WHAT TO WORK ON
Return all the entries exactly, keeping pictures out.

┄┄┄┄┄┄

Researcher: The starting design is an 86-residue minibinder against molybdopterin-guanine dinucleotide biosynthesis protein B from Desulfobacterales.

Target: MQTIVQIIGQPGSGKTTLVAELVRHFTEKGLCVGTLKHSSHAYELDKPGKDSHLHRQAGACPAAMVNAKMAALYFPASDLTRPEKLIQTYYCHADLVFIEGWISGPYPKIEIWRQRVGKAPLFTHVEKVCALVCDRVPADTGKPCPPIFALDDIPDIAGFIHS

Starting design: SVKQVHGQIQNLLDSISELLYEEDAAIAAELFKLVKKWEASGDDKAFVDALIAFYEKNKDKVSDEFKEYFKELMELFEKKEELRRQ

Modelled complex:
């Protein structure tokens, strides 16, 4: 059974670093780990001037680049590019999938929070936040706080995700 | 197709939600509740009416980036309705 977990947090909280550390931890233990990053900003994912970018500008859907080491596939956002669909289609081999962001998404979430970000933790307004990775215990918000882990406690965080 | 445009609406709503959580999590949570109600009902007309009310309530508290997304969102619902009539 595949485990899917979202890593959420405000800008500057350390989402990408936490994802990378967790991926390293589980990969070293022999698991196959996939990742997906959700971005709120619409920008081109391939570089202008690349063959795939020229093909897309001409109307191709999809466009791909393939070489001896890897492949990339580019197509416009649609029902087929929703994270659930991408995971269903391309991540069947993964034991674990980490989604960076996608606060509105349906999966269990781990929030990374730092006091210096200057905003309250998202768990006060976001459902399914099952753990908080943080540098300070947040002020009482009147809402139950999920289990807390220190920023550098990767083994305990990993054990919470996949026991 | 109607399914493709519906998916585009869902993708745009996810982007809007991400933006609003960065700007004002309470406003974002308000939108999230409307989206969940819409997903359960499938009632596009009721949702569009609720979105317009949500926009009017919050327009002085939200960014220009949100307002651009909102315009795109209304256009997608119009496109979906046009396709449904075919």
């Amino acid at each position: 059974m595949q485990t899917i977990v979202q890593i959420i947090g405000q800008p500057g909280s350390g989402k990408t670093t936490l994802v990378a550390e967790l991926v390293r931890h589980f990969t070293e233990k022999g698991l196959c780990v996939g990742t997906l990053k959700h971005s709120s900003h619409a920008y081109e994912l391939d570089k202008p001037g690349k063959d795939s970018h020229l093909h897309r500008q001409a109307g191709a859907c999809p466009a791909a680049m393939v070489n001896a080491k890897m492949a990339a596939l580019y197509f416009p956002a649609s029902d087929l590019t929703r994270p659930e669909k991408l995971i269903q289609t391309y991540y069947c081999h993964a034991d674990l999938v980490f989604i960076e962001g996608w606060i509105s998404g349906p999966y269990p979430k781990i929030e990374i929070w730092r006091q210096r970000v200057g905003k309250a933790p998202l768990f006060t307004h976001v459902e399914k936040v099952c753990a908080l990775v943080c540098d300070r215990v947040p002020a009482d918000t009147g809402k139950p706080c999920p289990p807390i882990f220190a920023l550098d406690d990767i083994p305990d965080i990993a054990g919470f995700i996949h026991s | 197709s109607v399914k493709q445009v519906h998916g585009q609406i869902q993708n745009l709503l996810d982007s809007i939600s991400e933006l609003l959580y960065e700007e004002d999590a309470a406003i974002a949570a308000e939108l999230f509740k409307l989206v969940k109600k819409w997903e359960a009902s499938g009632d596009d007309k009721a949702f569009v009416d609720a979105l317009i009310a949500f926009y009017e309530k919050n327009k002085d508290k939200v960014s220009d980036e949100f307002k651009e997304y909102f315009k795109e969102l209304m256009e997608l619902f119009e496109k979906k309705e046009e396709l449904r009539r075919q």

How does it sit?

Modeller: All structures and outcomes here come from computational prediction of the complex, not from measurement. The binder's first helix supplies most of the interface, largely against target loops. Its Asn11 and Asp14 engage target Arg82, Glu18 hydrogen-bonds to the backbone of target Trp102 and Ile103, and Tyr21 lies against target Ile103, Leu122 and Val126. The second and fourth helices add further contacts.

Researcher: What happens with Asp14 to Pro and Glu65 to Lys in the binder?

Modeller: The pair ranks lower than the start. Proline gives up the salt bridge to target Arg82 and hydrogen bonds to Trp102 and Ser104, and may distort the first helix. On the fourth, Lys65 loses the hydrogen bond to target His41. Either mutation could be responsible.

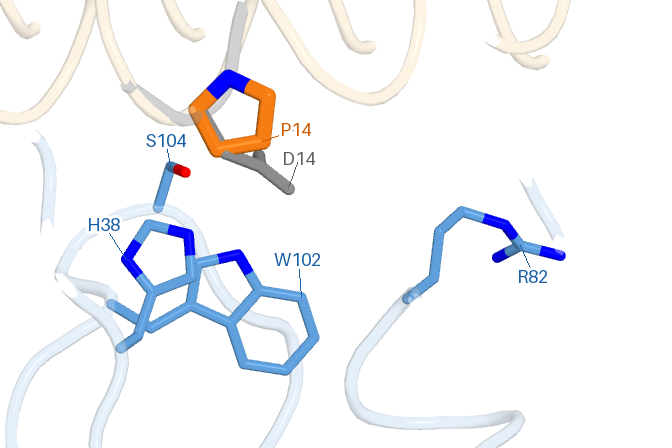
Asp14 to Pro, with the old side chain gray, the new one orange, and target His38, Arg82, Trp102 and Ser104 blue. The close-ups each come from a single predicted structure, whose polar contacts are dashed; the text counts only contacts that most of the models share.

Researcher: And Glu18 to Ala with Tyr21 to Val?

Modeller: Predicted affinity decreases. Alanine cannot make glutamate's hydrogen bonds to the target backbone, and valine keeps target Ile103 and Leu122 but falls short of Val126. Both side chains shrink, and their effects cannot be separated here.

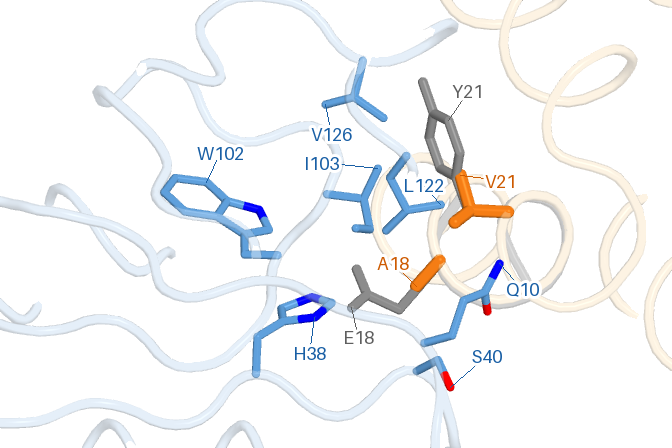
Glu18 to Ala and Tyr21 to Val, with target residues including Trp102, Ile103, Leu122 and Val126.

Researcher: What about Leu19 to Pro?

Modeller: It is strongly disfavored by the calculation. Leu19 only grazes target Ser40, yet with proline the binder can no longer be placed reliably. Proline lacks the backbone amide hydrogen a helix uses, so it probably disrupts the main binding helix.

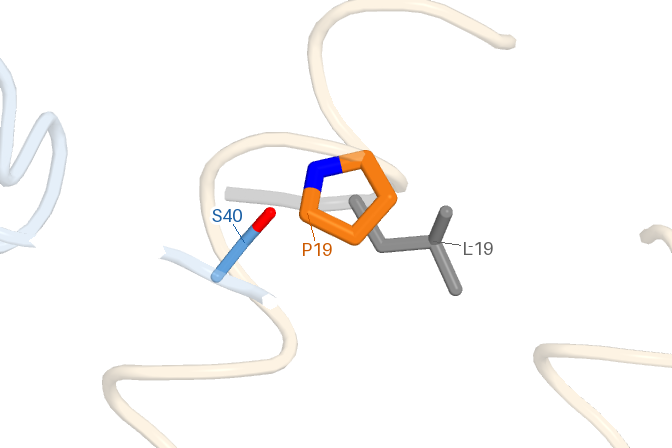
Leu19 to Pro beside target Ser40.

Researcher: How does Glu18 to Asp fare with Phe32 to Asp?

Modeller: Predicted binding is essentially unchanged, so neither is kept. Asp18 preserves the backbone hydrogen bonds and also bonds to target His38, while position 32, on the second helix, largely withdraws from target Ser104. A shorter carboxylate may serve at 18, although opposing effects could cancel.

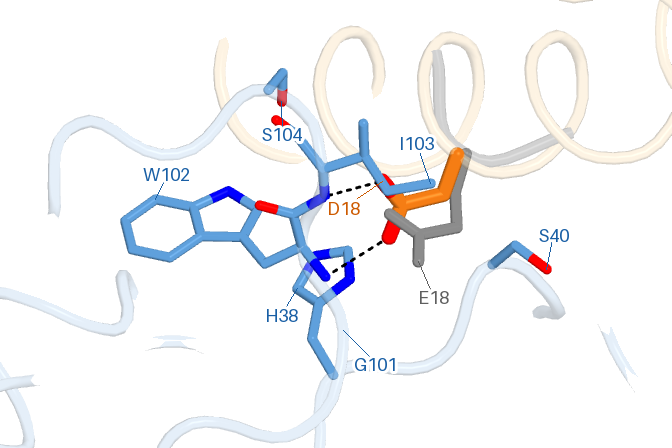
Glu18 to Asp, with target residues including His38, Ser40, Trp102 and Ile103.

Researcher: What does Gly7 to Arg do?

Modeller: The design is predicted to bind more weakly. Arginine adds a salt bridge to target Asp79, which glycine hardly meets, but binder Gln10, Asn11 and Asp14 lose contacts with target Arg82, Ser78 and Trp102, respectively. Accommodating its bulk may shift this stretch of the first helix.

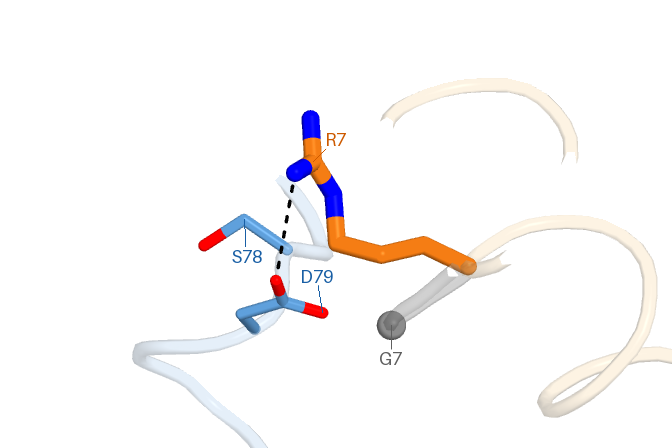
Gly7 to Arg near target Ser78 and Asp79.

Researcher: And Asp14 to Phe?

┄┄┄┄┄┄

EXPECTED OUTPUT
Researcher: The starting design is an 86-residue minibinder against molybdopterin-guanine dinucleotide biosynthesis protein B from Desulfobacterales.

Target: MQTIVQIIGQPGSGKTTLVAELVRHFTEKGLCVGTLKHSSHAYELDKPGKDSHLHRQAGACPAAMVNAKMAALYFPASDLTRPEKLIQTYYCHADLVFIEGWISGPYPKIEIWRQRVGKAPLFTHVEKVCALVCDRVPADTGKPCPPIFALDDIPDIAGFIHS

Starting design: SVKQVHGQIQNLLDSISELLYEEDAAIAAELFKLVKKWEASGDDKAFVDALIAFYEKNKDKVSDEFKEYFKELMELFEKKEELRRQ

Modelled complex:
């Protein structure tokens, strides 16, 4: 059974670093780990001037680049590019999938929070936040706080995700 | 197709939600509740009416980036309705 977990947090909280550390931890233990990053900003994912970018500008859907080491596939956002669909289609081999962001998404979430970000933790307004990775215990918000882990406690965080 | 445009609406709503959580999590949570109600009902007309009310309530508290997304969102619902009539 595949485990899917979202890593959420405000800008500057350390989402990408936490994802990378967790991926390293589980990969070293022999698991196959996939990742997906959700971005709120619409920008081109391939570089202008690349063959795939020229093909897309001409109307191709999809466009791909393939070489001896890897492949990339580019197509416009649609029902087929929703994270659930991408995971269903391309991540069947993964034991674990980490989604960076996608606060509105349906999966269990781990929030990374730092006091210096200057905003309250998202768990006060976001459902399914099952753990908080943080540098300070947040002020009482009147809402139950999920289990807390220190920023550098990767083994305990990993054990919470996949026991 | 109607399914493709519906998916585009869902993708745009996810982007809007991400933006609003960065700007004002309470406003974002308000939108999230409307989206969940819409997903359960499938009632596009009721949702569009609720979105317009949500926009009017919050327009002085939200960014220009949100307002651009909102315009795109209304256009997608119009496109979906046009396709449904075919």
């Amino acid at each position: 059974m595949q485990t899917i977990v979202q890593i959420i947090g405000q800008p500057g909280s350390g989402k990408t670093t936490l994802v990378a550390e967790l991926v390293r931890h589980f990969t070293e233990k022999g698991l196959c780990v996939g990742t997906l990053k959700h971005s709120s900003h619409a920008y081109e994912l391939d570089k202008p001037g690349k063959d795939s970018h020229l093909h897309r500008q001409a109307g191709a859907c999809p466009a791909a680049m393939v070489n001896a080491k890897m492949a990339a596939l580019y197509f416009p956002a649609s029902d087929l590019t929703r994270p659930e669909k991408l995971i269903q289609t391309y991540y069947c081999h993964a034991d674990l999938v980490f989604i960076e962001g996608w606060i509105s998404g349906p999966y269990p979430k781990i929030e990374i929070w730092r006091q210096r970000v200057g905003k309250a933790p998202l768990f006060t307004h976001v459902e399914k936040v099952c753990a908080l990775v943080c540098d300070r215990v947040p002020a009482d918000t009147g809402k139950p706080c999920p289990p807390i882990f220190a920023l550098d406690d990767i083994p305990d965080i990993a054990g919470f995700i996949h026991s | 197709s109607v399914k493709q445009v519906h998916g585009q609406i869902q993708n745009l709503l996810d982007s809007i939600s991400e933006l609003l959580y960065e700007e004002d999590a309470a406003i974002a949570a308000e939108l999230f509740k409307l989206v969940k109600k819409w997903e359960a009902s499938g009632d596009d007309k009721a949702f569009v009416d609720a979105l317009i009310a949500f926009y009017e309530k919050n327009k002085d508290k939200v960014s220009d980036e949100f307002k651009e997304y909102f315009k795109e969102l209304m256009e997608l619902f119009e496109k979906k309705e046009e396709l449904r009539r075919q």

How does it sit?

Modeller: All structures and outcomes here come from computational prediction of the complex, not from measurement. The binder's first helix supplies most of the interface, largely against target loops. Its Asn11 and Asp14 engage target Arg82, Glu18 hydrogen-bonds to the backbone of target Trp102 and Ile103, and Tyr21 lies against target Ile103, Leu122 and Val126. The second and fourth helices add further contacts.

Researcher: What happens with Asp14 to Pro and Glu65 to Lys in the binder?

Modeller: The pair ranks lower than the start. Proline gives up the salt bridge to target Arg82 and hydrogen bonds to Trp102 and Ser104, and may distort the first helix. On the fourth, Lys65 loses the hydrogen bond to target His41. Either mutation could be responsible.

Asp14 to Pro, with the old side chain gray, the new one orange, and target His38, Arg82, Trp102 and Ser104 blue. The close-ups each come from a single predicted structure, whose polar contacts are dashed; the text counts only contacts that most of the models share.

Researcher: And Glu18 to Ala with Tyr21 to Val?

Modeller: Predicted affinity decreases. Alanine cannot make glutamate's hydrogen bonds to the target backbone, and valine keeps target Ile103 and Leu122 but falls short of Val126. Both side chains shrink, and their effects cannot be separated here.

Glu18 to Ala and Tyr21 to Val, with target residues including Trp102, Ile103, Leu122 and Val126.

Researcher: What about Leu19 to Pro?

Modeller: It is strongly disfavored by the calculation. Leu19 only grazes target Ser40, yet with proline the binder can no longer be placed reliably. Proline lacks the backbone amide hydrogen a helix uses, so it probably disrupts the main binding helix.

Leu19 to Pro beside target Ser40.

Researcher: How does Glu18 to Asp fare with Phe32 to Asp?

Modeller: Predicted binding is essentially unchanged, so neither is kept. Asp18 preserves the backbone hydrogen bonds and also bonds to target His38, while position 32, on the second helix, largely withdraws from target Ser104. A shorter carboxylate may serve at 18, although opposing effects could cancel.

Glu18 to Asp, with target residues including His38, Ser40, Trp102 and Ile103.

Researcher: What does Gly7 to Arg do?

Modeller: The design is predicted to bind more weakly. Arginine adds a salt bridge to target Asp79, which glycine hardly meets, but binder Gln10, Asn11 and Asp14 lose contacts with target Arg82, Ser78 and Trp102, respectively. Accommodating its bulk may shift this stretch of the first helix.

Gly7 to Arg near target Ser78 and Asp79.

Researcher: And Asp14 to Phe?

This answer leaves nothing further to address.